Recent Revival of Socialism's Abandoned Renewal Plans in Budapest.
Based on the case study of a deteriorated neighborhood’s protracted redevelopment in Budapest, this talk will argue that besides the socialist period‘s built legacies, its unrealized plans have also had significant impact on shaping the post-socialist city’s development and remain perceptible until today. While neglecting areas between the historical centers and new satellites, resulting in their decay, socialist planning also provided a model for their blank slate renewal, which ironically made its revival under market conditions in the form of discontextual investor urbanism. The talk will discuss this nexus and introduce the contemporary developments as belated consequences of planning practices under state socialism.

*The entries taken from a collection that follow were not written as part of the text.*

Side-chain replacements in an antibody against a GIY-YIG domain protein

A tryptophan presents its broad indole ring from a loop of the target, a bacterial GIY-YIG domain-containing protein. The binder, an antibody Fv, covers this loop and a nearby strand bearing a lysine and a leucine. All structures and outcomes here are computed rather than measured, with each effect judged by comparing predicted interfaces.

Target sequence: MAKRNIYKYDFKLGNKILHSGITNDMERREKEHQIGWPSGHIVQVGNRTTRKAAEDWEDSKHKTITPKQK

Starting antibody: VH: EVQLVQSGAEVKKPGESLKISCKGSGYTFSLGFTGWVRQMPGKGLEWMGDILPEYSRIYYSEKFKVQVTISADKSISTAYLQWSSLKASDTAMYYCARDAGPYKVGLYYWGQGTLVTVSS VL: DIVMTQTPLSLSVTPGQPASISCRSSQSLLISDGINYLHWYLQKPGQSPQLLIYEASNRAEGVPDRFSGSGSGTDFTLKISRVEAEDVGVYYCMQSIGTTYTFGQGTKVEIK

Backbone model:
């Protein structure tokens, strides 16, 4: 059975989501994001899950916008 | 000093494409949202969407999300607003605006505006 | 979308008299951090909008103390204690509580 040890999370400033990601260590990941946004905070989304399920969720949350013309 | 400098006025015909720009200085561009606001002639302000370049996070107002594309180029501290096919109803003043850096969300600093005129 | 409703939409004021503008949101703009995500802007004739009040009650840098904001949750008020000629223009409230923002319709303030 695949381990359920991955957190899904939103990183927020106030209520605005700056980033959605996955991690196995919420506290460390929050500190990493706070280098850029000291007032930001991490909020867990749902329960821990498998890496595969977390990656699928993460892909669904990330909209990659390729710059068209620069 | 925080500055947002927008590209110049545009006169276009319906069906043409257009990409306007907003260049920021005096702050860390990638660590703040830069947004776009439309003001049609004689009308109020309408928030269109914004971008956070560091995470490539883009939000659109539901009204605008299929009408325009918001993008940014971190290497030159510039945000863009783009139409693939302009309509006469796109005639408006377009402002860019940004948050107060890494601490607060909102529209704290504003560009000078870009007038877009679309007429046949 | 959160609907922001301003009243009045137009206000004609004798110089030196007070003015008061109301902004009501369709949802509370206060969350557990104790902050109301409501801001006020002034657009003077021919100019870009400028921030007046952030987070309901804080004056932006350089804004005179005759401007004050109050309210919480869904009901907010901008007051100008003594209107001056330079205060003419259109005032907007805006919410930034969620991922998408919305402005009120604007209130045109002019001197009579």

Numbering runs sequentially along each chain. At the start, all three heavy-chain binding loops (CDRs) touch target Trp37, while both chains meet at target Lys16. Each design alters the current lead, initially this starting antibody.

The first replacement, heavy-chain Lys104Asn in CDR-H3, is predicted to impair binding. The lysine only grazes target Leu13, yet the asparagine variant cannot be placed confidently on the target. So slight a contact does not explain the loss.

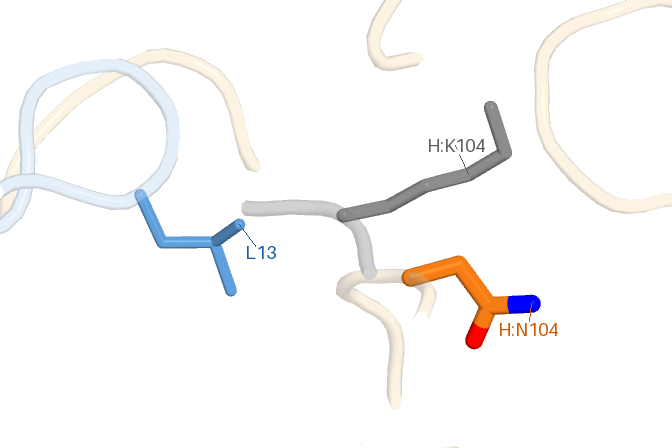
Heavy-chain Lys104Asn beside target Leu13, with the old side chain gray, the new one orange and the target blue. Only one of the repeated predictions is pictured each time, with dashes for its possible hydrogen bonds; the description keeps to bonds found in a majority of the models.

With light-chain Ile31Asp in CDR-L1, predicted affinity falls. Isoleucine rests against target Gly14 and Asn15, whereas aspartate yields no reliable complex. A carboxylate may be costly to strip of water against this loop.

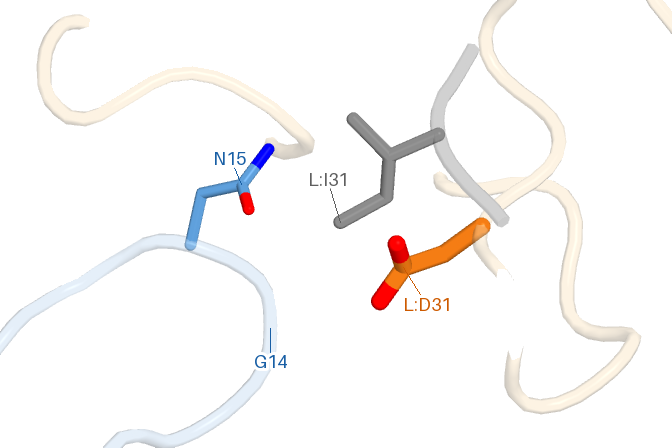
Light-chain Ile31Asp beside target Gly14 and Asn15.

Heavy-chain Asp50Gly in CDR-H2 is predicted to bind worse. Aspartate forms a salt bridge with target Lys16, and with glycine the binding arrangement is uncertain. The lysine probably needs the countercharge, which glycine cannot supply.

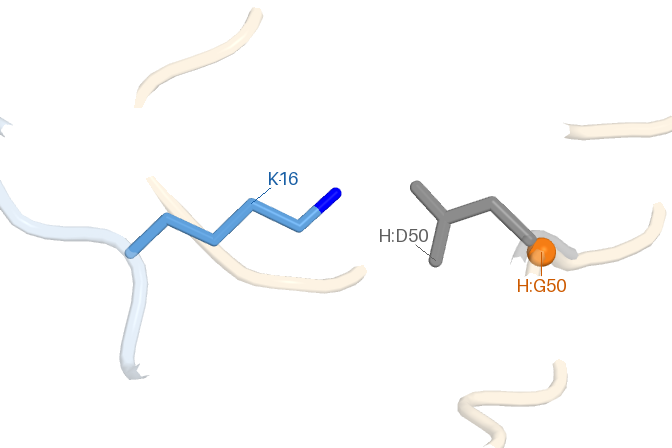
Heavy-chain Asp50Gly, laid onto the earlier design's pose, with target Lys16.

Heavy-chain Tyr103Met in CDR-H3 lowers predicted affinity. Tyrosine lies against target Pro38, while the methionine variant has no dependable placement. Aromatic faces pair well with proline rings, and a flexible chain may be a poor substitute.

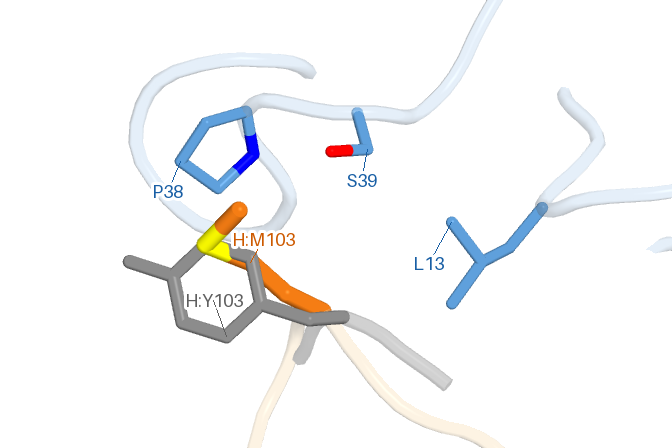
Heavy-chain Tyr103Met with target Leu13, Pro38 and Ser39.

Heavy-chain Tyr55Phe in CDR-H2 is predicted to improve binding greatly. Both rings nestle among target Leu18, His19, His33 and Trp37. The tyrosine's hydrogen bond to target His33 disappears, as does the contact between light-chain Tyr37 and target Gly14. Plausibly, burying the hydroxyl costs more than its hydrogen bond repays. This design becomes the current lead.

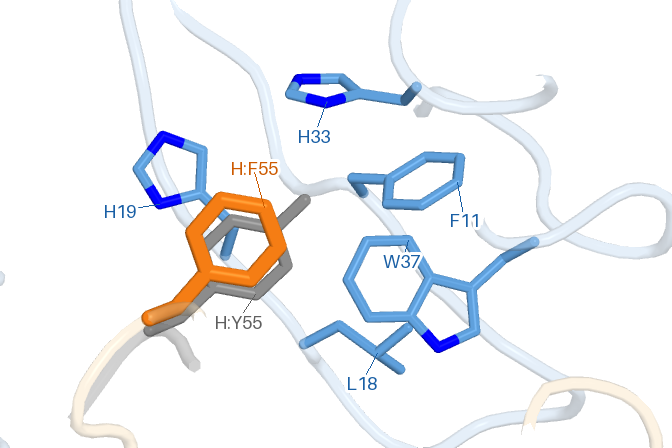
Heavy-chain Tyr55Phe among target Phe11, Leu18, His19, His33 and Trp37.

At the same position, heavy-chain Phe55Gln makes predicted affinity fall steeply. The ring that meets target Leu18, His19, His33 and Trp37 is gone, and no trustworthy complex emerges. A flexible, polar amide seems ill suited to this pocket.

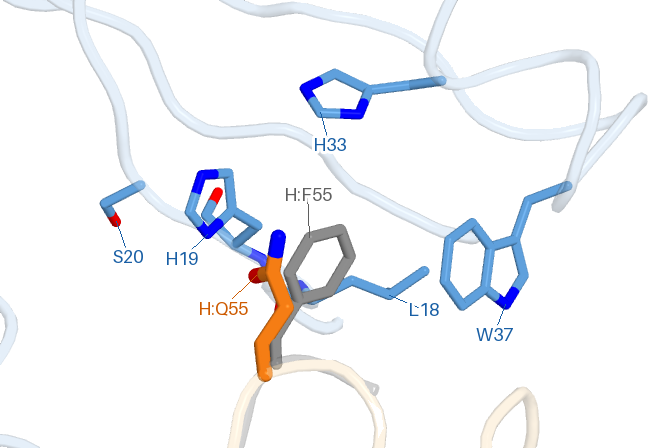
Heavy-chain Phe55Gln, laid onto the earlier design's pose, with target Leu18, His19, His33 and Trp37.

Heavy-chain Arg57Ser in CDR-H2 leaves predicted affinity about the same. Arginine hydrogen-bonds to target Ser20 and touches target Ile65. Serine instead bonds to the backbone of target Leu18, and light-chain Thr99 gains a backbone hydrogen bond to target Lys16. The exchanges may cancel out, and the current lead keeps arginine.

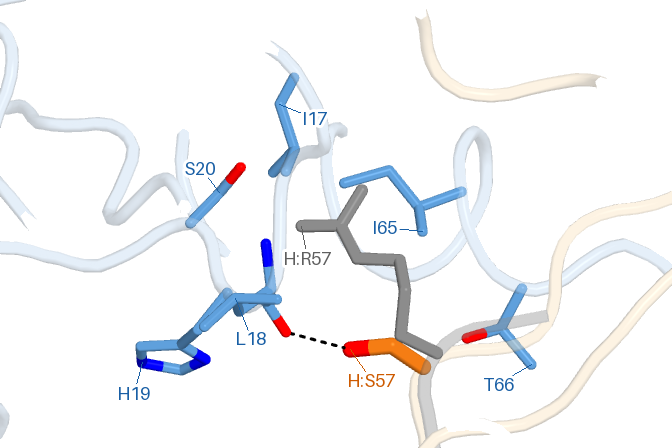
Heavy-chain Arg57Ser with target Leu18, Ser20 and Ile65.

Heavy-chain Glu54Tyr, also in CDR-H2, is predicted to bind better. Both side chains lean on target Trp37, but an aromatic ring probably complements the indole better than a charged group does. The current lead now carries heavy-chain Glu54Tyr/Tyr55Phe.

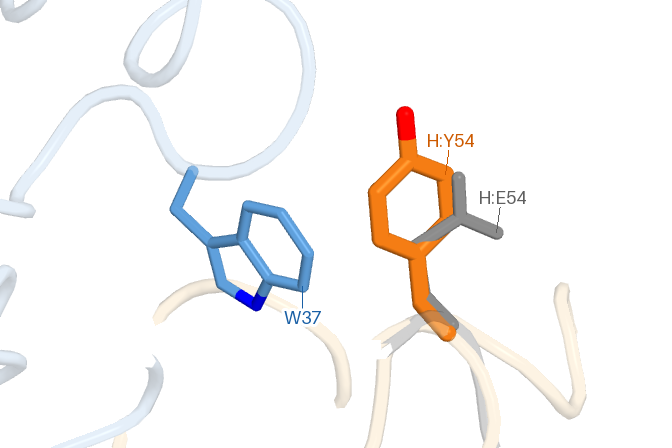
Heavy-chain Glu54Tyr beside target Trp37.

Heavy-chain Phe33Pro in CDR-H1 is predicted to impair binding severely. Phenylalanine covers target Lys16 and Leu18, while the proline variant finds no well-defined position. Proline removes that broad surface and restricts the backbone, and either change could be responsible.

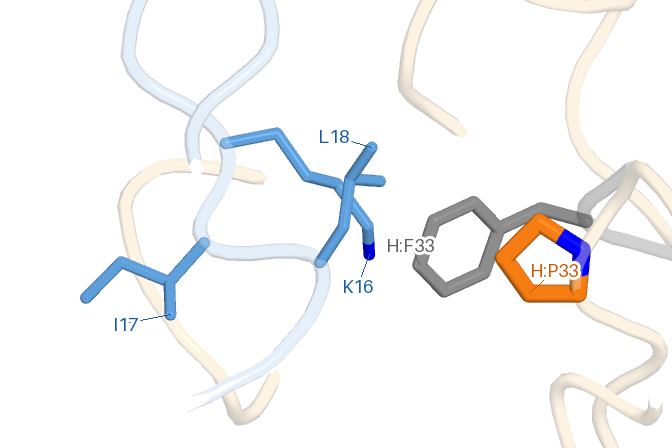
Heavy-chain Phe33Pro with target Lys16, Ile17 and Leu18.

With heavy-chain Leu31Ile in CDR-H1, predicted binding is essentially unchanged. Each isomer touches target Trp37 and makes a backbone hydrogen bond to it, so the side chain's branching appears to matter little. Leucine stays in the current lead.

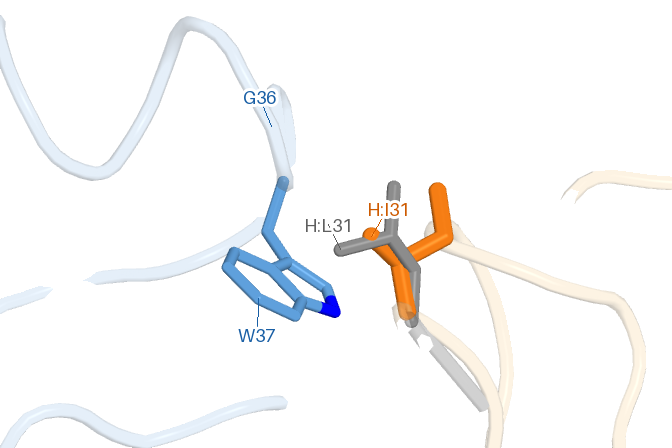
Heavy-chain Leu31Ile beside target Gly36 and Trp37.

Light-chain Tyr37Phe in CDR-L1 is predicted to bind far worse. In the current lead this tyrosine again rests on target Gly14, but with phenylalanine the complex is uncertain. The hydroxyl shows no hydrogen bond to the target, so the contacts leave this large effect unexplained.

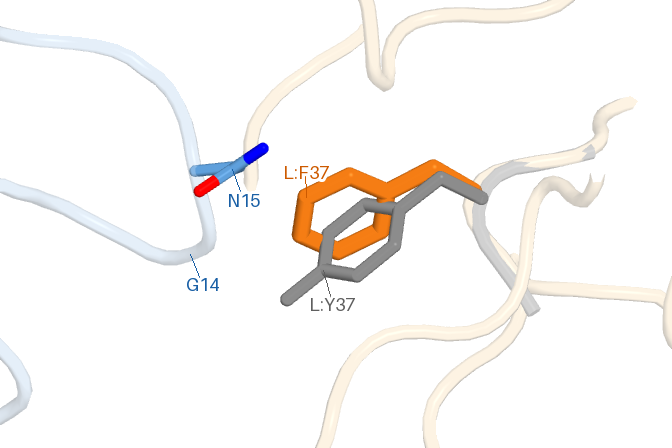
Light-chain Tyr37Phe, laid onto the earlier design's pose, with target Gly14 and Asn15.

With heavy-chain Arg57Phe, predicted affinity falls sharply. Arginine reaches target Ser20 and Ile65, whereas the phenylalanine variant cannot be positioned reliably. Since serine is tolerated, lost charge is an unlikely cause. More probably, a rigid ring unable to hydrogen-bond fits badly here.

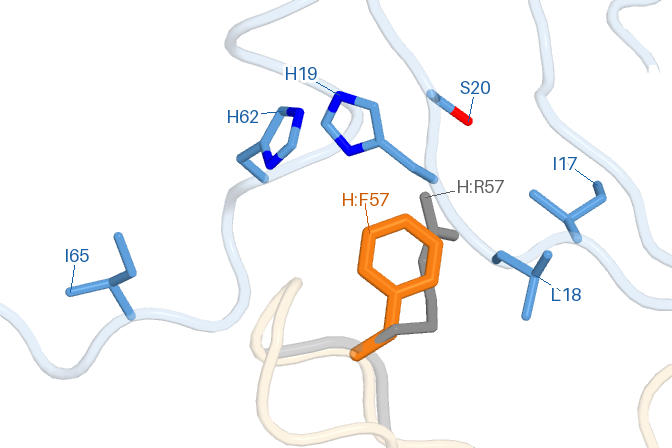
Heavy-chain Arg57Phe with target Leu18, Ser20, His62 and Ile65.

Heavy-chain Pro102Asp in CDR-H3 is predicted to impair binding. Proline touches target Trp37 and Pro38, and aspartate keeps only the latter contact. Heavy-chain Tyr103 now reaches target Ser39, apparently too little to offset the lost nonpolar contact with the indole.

Daniel Kiss (D.Sc. ETH Zurich and M.Arch. Harvard University) is Senior Lecturer in the Network City Landscape, ETH Zurich. His field of expertise comprises theories of urban form, strategic design, as well as the history and theory of planning with focus on the socialist and post-socialist eras. In his book, Modeling Post-Socialist Urbanization: The Case of Budapest (Basel: Birkhäuser Verlag, 2019) Daniel constructed an explanatory model of post-socialist urbanization, based on the single case study of recent urban development, planning, and governance in Budapest, Hungary. He is co-editor of Relational Theories of Urban Form (Basel: Birkhäuser Verlag, 2021), a commented anthology outlining the concept of urban form within the relational field of space and agency. Besides his academic affiliation, Daniel is founding partner of the Basel-based architecture and urban design firm XM Architekten.